● **Items from a dataset**

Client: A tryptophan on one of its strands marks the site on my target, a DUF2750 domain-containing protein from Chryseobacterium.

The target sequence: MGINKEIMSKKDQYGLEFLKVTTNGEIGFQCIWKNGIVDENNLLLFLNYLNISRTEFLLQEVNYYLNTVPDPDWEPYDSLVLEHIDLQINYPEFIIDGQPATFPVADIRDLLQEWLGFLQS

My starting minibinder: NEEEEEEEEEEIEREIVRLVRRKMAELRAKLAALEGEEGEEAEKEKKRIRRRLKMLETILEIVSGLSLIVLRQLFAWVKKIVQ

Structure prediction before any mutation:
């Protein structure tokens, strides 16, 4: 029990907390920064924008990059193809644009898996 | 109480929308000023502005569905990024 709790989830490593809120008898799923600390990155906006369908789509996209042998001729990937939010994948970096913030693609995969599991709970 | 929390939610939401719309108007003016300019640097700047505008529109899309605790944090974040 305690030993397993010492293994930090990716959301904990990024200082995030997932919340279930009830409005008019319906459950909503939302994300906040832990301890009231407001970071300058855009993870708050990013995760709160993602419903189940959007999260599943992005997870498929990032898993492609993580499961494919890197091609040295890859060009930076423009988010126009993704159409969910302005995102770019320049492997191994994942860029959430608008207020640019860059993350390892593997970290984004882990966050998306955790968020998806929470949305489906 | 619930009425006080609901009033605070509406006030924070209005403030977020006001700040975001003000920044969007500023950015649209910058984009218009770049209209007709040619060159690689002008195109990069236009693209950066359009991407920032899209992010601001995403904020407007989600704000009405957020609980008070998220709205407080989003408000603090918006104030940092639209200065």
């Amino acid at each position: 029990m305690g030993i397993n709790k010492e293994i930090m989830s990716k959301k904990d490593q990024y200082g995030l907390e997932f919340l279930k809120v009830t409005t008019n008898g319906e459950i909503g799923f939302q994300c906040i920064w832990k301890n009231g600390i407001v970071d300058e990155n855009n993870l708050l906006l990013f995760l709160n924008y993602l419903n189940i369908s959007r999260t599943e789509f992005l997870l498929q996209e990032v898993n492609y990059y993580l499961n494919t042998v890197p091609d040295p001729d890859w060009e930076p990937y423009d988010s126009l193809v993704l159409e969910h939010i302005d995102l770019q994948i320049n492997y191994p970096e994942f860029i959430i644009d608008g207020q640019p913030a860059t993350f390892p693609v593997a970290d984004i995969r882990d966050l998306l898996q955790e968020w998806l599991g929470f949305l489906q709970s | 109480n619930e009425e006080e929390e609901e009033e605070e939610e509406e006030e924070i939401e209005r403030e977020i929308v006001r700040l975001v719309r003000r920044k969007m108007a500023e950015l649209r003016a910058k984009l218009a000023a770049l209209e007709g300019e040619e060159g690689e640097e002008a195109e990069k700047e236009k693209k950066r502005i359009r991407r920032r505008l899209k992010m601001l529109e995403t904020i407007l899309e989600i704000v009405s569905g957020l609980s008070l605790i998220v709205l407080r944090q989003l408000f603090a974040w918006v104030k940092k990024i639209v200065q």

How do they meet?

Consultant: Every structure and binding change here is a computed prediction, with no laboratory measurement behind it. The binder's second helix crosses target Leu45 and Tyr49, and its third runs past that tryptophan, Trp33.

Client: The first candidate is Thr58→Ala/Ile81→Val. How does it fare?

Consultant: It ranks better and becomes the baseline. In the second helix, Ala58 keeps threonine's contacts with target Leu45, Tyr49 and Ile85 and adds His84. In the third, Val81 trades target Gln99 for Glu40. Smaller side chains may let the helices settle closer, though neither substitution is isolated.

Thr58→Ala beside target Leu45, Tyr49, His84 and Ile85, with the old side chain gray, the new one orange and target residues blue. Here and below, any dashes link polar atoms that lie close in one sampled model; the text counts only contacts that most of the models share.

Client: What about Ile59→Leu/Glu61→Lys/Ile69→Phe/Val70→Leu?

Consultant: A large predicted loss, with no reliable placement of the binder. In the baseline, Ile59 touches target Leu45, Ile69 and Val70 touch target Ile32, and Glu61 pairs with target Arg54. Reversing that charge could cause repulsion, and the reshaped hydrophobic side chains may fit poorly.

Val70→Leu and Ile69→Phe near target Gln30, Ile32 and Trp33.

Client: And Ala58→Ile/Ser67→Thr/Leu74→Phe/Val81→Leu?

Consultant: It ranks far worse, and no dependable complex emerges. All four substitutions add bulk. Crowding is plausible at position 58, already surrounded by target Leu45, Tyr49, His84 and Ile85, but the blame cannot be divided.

● **EXERCISE DIRECTIONS**
Search the data for the string "tryptophan" and copy each line where it appears.

● **YOUR SOLUTION**
Client: A tryptophan on one of its strands marks the site on my target, a DUF2750 domain-containing protein from Chryseobacterium.
Consultant: Every structure and binding change here is a computed prediction, with no laboratory measurement behind it. The binder's second helix crosses target Leu45 and Tyr49, and its third runs past that tryptophan, Trp33.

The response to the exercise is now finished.